Wednesday, June 27, 2012
Andy Fraser and the lot of the bass guitarist
"You're fucking shit mate!"
It was not the first time the leather-jacketed, middle-aged man standing a few yards to my left, pint-glass in hand, had yelled such a finely-judged critical appraisal in the direction of the stage. In fact, he'd been barracking Noel Redding, one-time bass guitarist for Jimi Hendrix, almost continuously for two hours now.
The place is Mr Smith's, a small music venue on Poole Hill, Bournemouth. It's sometime in the winter of 1998/1999, and I've been dragged here by housemate and Hendrix obsessive, Sue, to see Noel play a small gig with a couple of other guys. The music is fine, but the evening is ruined by the heckling. The audience stands a matter of yards from the stage, and despite initially fielding the abuse with good humour, Redding has no choice but to spend the balance of the evening trying to ignore it.
Sue, a bustling, gregarious, flame-haired Londoner, who insists on pronouncing the venue as 'Mr Smiffs', turned up earlier in the evening to get Redding's autograph, but her joy has now turned to silent fury.
Indeed, as we return home later, she can barely bring herself to speak. Home, incidentally, is in this case a sprawling, three-storey shared house overlooking Branksome, wherein our rooms are rented from a landlord who styles himself as 'JD', and drives a Saab in dark sunglasses to the local architects' office.
JD displays a level of generosity towards his tenants which makes Rigsby look like the inspiration for the Bill and Melinda Gates' Charitable Foundation. As a consequence, the house resides in a state of permafrost, its tenants drawing their only warmth from the small black-and-white TV in a back room.
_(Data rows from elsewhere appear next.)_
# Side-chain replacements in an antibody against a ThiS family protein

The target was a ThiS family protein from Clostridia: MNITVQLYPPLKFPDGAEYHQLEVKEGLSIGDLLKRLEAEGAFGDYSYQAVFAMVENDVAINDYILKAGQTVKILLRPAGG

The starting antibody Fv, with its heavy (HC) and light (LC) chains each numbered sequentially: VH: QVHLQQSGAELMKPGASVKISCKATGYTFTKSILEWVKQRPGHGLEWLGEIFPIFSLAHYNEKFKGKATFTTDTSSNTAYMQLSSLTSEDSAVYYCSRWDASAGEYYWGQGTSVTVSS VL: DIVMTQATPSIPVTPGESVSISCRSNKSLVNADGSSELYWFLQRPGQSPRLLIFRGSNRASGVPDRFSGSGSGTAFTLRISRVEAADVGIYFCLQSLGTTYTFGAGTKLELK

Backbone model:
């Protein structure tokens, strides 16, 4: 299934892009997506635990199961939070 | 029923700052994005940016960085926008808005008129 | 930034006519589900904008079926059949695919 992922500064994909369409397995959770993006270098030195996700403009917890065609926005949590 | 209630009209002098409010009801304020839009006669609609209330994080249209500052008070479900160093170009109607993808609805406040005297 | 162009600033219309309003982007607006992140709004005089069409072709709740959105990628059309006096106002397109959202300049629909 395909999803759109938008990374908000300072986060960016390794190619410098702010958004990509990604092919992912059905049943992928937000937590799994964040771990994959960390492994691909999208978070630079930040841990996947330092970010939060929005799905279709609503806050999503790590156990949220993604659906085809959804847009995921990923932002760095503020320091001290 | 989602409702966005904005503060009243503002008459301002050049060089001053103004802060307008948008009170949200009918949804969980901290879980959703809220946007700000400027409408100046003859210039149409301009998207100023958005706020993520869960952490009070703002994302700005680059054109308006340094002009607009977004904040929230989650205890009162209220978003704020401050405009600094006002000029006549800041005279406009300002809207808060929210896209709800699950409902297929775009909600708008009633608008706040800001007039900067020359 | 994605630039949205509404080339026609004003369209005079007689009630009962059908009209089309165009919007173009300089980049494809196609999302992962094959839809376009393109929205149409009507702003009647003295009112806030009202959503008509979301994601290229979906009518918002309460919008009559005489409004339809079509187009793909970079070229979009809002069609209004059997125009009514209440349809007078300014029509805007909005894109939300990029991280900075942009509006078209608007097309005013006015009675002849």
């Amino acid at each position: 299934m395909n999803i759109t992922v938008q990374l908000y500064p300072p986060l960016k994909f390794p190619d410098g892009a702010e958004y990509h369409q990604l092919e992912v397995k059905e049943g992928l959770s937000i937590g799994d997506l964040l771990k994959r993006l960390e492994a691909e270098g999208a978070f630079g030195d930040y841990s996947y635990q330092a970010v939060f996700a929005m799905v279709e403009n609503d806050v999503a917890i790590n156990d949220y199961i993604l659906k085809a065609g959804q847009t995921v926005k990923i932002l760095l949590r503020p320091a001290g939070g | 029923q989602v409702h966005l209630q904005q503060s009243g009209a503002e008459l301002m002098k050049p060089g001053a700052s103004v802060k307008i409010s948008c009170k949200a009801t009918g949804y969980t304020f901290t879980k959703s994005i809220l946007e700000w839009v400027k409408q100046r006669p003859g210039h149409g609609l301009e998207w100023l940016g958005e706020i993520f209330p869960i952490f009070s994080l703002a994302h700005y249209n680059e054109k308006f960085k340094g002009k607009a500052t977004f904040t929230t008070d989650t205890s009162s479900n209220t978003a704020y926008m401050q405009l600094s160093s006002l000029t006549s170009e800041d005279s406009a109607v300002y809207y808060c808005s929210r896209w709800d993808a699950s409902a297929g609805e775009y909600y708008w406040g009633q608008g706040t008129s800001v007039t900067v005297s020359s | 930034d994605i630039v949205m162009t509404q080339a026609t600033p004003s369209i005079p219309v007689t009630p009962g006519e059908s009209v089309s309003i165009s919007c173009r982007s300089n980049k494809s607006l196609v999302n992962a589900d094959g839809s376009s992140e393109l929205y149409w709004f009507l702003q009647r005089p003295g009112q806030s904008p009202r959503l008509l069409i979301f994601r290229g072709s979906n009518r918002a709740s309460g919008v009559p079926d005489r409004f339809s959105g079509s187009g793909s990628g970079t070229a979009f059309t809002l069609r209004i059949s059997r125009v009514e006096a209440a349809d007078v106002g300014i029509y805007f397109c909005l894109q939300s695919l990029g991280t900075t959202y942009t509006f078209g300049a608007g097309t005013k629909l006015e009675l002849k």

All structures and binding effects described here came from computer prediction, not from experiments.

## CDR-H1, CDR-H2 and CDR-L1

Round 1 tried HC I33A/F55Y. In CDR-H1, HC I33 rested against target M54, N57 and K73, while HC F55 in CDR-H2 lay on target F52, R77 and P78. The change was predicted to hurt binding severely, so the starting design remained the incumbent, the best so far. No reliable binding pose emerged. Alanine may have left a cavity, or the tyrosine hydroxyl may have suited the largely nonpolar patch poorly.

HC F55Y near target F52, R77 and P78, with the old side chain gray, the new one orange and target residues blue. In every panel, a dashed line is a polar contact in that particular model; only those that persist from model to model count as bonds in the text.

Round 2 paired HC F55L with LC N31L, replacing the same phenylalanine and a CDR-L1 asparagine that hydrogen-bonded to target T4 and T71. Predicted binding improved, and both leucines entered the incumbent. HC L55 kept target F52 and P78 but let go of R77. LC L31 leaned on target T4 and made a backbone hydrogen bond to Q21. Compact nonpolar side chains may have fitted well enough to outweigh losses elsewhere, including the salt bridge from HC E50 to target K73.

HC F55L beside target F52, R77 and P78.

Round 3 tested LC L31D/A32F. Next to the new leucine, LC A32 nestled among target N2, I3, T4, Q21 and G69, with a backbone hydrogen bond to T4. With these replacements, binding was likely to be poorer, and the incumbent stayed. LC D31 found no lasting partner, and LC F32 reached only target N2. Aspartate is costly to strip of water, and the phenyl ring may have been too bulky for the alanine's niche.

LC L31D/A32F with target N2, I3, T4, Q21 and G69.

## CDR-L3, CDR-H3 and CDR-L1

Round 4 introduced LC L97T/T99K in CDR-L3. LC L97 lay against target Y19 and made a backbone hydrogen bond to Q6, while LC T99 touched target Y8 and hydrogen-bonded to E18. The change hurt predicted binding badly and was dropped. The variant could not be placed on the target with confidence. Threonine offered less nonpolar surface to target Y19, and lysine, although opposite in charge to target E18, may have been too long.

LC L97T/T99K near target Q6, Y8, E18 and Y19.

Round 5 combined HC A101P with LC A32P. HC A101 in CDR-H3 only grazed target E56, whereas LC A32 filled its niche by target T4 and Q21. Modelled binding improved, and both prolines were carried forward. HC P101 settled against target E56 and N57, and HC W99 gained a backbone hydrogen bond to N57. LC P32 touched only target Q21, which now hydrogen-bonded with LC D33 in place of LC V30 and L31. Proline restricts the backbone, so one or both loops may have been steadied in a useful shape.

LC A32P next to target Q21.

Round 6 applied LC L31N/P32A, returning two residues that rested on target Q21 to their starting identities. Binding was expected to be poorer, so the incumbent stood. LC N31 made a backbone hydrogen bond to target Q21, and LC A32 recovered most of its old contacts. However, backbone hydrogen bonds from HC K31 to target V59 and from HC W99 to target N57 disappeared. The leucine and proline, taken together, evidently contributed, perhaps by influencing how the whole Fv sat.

Sue would subsequently write to Redding, apologising for the abuse, and is over-the-moon some weeks later when she receives a friendly and courteous reply. The letter is stored away as a holy relic, and is, I suspect, still cherished to this day. Redding, however, sadly died in 2003.
The sometimes unfortunate lot of the bass guitarist occurred to me again today as I read the opening sections of 'All Right Now: Life, Death, and Life Again', the story of Andy Fraser. Fraser was bass guitarist in 1970s blues-rock band, Free, and his life is charted here with a combination of first-person recollection, linked together by narrative and analysis from Mark Hughes.
In fact, the style is very similar to that employed in 'Crashed and Byrned', Hughes's fabulous book on racing driver Tommy Byrne. It's a style which is more honest than the ghost-written autobiography, for it makes clear where the division lies between the contribution from the subject, and that from the professional writer. It also gives the writer an opportunity to engage in third-party analysis which would be impossible in a work purporting to be the product of self-observation alone.
It's only available in electronic form at the moment, but let's hope it gets a print-run some time soon.